Exercise aim: For this exercise, please reproduce the records below word for word, from the first line through the line with "structure tokens, strides".

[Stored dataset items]
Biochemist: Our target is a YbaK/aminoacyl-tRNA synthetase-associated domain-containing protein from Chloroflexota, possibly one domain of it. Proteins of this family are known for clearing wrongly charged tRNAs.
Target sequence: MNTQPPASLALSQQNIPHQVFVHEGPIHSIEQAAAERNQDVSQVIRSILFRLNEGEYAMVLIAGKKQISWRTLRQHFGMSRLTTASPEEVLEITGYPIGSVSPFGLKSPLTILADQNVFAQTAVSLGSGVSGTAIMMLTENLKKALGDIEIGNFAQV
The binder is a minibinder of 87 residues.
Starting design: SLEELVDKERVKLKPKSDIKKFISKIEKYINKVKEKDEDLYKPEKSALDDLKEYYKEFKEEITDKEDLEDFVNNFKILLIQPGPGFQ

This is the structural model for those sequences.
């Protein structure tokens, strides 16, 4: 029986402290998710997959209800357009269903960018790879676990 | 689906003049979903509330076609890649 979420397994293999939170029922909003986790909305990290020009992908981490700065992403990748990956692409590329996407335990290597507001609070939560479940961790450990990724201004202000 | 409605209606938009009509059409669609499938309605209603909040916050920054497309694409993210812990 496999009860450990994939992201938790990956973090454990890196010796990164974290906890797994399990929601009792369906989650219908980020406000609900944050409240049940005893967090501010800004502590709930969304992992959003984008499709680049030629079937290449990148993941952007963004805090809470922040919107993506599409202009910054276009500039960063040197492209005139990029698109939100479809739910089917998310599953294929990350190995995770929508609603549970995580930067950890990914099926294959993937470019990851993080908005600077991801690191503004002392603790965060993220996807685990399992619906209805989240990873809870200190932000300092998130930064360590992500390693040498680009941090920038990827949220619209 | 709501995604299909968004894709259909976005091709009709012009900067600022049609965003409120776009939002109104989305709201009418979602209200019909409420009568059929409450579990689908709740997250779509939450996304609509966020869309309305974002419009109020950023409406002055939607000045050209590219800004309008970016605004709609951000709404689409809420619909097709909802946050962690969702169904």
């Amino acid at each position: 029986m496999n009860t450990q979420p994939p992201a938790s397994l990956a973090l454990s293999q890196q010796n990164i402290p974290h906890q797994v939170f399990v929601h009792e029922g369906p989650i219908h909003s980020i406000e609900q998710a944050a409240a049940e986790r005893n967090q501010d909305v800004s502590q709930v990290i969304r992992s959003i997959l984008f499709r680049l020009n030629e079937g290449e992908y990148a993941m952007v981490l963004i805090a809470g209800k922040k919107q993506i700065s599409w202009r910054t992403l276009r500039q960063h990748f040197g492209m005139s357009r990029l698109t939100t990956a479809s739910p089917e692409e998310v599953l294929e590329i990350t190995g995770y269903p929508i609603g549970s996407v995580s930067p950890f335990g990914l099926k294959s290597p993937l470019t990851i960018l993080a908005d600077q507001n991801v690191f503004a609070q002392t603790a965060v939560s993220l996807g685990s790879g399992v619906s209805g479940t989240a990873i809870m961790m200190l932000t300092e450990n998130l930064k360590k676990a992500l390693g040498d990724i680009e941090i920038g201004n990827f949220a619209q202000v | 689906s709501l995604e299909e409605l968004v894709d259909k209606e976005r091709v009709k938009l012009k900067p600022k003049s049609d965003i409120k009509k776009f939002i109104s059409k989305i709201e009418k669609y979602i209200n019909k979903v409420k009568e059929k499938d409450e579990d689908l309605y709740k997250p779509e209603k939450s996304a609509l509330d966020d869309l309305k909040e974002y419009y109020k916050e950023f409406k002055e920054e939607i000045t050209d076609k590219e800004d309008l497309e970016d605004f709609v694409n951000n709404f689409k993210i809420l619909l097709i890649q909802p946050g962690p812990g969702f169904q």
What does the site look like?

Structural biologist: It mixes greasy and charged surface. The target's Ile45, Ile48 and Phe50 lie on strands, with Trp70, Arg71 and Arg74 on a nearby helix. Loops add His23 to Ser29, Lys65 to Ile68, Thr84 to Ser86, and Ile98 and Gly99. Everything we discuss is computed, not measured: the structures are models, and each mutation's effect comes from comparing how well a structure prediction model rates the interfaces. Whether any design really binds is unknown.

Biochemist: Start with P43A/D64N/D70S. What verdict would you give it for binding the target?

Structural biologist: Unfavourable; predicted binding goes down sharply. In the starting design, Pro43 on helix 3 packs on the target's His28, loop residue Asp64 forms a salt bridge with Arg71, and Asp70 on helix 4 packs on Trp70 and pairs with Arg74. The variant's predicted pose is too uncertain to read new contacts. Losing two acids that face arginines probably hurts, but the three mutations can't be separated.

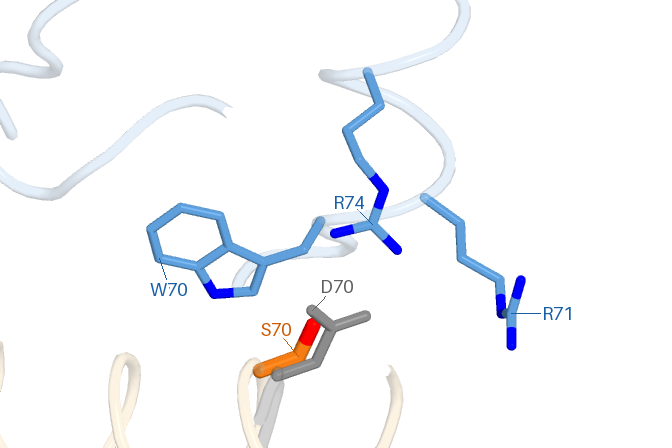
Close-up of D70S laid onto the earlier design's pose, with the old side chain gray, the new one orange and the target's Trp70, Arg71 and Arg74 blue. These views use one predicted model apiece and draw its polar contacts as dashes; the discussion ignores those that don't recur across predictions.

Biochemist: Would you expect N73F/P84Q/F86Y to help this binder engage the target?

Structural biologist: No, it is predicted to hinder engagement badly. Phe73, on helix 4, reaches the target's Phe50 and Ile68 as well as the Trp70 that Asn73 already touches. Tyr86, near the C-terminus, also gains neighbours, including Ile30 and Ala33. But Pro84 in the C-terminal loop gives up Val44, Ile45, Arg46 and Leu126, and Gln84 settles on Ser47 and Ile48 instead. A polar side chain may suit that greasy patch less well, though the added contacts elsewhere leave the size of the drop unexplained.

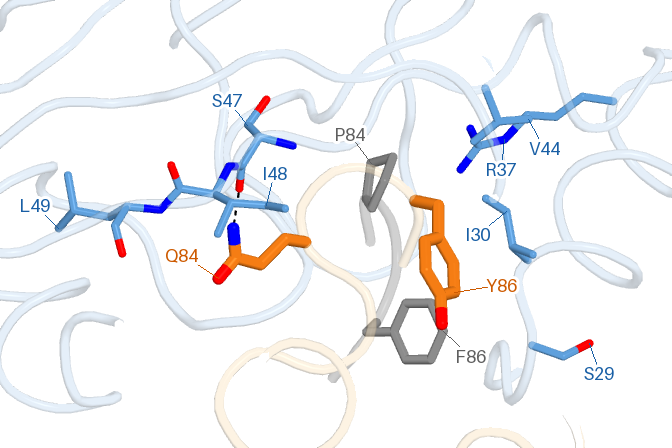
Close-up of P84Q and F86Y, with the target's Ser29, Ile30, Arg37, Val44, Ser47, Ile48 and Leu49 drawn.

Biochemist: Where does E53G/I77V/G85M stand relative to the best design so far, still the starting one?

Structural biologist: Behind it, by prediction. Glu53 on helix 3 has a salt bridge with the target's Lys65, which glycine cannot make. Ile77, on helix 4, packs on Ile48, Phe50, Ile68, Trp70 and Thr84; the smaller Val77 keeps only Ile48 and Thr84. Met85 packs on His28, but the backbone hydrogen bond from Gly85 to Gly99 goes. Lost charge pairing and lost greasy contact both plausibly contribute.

Exercise answer:
Biochemist: Our target is a YbaK/aminoacyl-tRNA synthetase-associated domain-containing protein from Chloroflexota, possibly one domain of it. Proteins of this family are known for clearing wrongly charged tRNAs.
Target sequence: MNTQPPASLALSQQNIPHQVFVHEGPIHSIEQAAAERNQDVSQVIRSILFRLNEGEYAMVLIAGKKQISWRTLRQHFGMSRLTTASPEEVLEITGYPIGSVSPFGLKSPLTILADQNVFAQTAVSLGSGVSGTAIMMLTENLKKALGDIEIGNFAQV
The binder is a minibinder of 87 residues.
Starting design: SLEELVDKERVKLKPKSDIKKFISKIEKYINKVKEKDEDLYKPEKSALDDLKEYYKEFKEEITDKEDLEDFVNNFKILLIQPGPGFQ

This is the structural model for those sequences.
């Protein structure tokens, strides 16, 4: 029986402290998710997959209800357009269903960018790879676990 | 689906003049979903509330076609890649 979420397994293999939170029922909003986790909305990290020009992908981490700065992403990748990956692409590329996407335990290597507001609070939560479940961790450990990724201004202000 | 409605209606938009009509059409669609499938309605209603909040916050920054497309694409993210812990 496999009860450990994939992201938790990956973090454990890196010796990164974290906890797994399990929601009792369906989650219908980020406000609900944050409240049940005893967090501010800004502590709930969304992992959003984008499709680049030629079937290449990148993941952007963004805090809470922040919107993506599409202009910054276009500039960063040197492209005139990029698109939100479809739910089917998310599953294929990350190995995770929508609603549970995580930067950890990914099926294959993937470019990851993080908005600077991801690191503004002392603790965060993220996807685990399992619906209805989240990873809870200190932000300092998130930064360590992500390693040498680009941090920038990827949220619209 | 709501995604299909968004894709259909976005091709009709012009900067600022049609965003409120776009939002109104989305709201009418979602209200019909409420009568059929409450579990689908709740997250779509939450996304609509966020869309309305974002419009109020950023409406002055939607000045050209590219800004309008970016605004709609951000709404689409809420619909097709909802946050962690969702169904």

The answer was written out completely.